→ **Stored records**
• • •

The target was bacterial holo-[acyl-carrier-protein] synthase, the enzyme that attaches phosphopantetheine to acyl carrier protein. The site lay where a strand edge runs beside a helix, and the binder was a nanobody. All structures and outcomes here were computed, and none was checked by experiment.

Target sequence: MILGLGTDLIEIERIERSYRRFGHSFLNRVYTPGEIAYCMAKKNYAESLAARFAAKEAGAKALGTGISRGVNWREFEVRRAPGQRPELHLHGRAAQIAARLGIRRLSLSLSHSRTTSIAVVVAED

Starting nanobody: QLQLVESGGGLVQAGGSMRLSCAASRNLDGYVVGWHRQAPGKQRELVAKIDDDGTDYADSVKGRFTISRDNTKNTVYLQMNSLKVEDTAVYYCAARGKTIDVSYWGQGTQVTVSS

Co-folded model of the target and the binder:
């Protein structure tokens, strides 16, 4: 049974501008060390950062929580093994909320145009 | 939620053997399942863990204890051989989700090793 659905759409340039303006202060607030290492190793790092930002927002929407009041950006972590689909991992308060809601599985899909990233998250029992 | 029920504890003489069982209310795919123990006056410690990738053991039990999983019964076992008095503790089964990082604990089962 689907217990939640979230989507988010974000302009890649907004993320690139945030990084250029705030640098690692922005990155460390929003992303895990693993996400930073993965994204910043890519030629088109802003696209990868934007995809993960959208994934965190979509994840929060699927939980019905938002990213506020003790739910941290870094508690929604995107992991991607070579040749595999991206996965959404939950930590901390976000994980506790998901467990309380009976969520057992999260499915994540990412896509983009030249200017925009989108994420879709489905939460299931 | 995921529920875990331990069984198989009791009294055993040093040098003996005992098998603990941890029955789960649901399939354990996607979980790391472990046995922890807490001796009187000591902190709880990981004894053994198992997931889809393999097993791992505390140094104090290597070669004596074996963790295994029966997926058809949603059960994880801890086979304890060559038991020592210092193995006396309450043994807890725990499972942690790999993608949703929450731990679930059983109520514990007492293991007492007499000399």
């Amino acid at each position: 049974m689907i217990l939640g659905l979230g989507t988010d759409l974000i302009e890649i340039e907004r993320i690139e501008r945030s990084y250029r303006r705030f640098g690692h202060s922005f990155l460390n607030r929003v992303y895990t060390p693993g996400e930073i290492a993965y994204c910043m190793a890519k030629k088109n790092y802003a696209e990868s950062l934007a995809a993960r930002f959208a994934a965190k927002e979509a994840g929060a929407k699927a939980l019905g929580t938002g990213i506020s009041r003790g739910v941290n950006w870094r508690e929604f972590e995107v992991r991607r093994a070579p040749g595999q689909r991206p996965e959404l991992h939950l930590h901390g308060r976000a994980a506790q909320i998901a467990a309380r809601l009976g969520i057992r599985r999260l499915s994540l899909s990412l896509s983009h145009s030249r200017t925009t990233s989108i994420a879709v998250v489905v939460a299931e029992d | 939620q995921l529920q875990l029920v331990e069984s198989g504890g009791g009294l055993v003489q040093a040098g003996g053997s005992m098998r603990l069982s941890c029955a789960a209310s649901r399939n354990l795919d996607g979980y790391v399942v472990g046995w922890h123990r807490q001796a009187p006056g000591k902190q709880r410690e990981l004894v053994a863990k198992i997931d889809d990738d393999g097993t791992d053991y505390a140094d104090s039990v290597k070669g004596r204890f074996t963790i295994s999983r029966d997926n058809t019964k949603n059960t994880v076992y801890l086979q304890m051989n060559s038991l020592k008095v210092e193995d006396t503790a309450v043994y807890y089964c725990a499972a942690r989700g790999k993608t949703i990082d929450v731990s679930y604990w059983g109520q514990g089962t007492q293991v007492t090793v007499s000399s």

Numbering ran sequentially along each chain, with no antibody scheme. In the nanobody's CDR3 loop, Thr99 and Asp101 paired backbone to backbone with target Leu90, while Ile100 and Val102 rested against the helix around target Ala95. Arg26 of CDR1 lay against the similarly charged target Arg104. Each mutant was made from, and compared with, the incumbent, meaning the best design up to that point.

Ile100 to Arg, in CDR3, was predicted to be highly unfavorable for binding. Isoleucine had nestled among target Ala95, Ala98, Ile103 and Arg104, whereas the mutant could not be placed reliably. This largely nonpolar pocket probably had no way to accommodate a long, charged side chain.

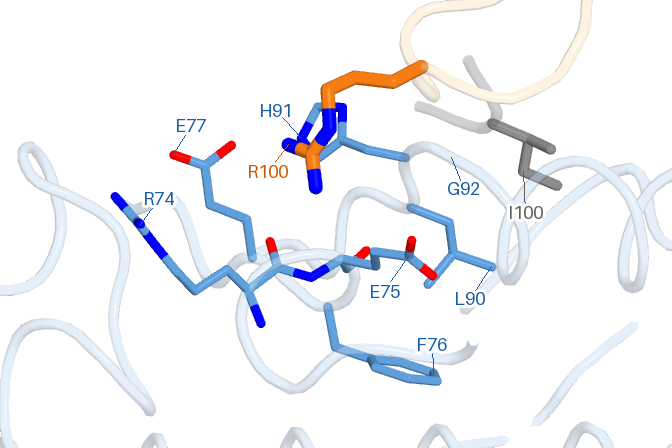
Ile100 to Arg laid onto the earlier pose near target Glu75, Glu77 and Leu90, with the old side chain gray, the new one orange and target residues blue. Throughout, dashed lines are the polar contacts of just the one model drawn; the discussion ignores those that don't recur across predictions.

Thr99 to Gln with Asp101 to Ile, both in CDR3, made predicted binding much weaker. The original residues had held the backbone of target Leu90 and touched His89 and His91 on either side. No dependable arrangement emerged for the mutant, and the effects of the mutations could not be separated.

• • •

→ **Work to complete**
Word for word, set down the lines from the beginning of the records through the line that holds "Co-folded model of". Leave out the rest.

→ **Problem solution**
The target was bacterial holo-[acyl-carrier-protein] synthase, the enzyme that attaches phosphopantetheine to acyl carrier protein. The site lay where a strand edge runs beside a helix, and the binder was a nanobody. All structures and outcomes here were computed, and none was checked by experiment.

Target sequence: MILGLGTDLIEIERIERSYRRFGHSFLNRVYTPGEIAYCMAKKNYAESLAARFAAKEAGAKALGTGISRGVNWREFEVRRAPGQRPELHLHGRAAQIAARLGIRRLSLSLSHSRTTSIAVVVAED

Starting nanobody: QLQLVESGGGLVQAGGSMRLSCAASRNLDGYVVGWHRQAPGKQRELVAKIDDDGTDYADSVKGRFTISRDNTKNTVYLQMNSLKVEDTAVYYCAARGKTIDVSYWGQGTQVTVSS

Co-folded model of the target and the binder:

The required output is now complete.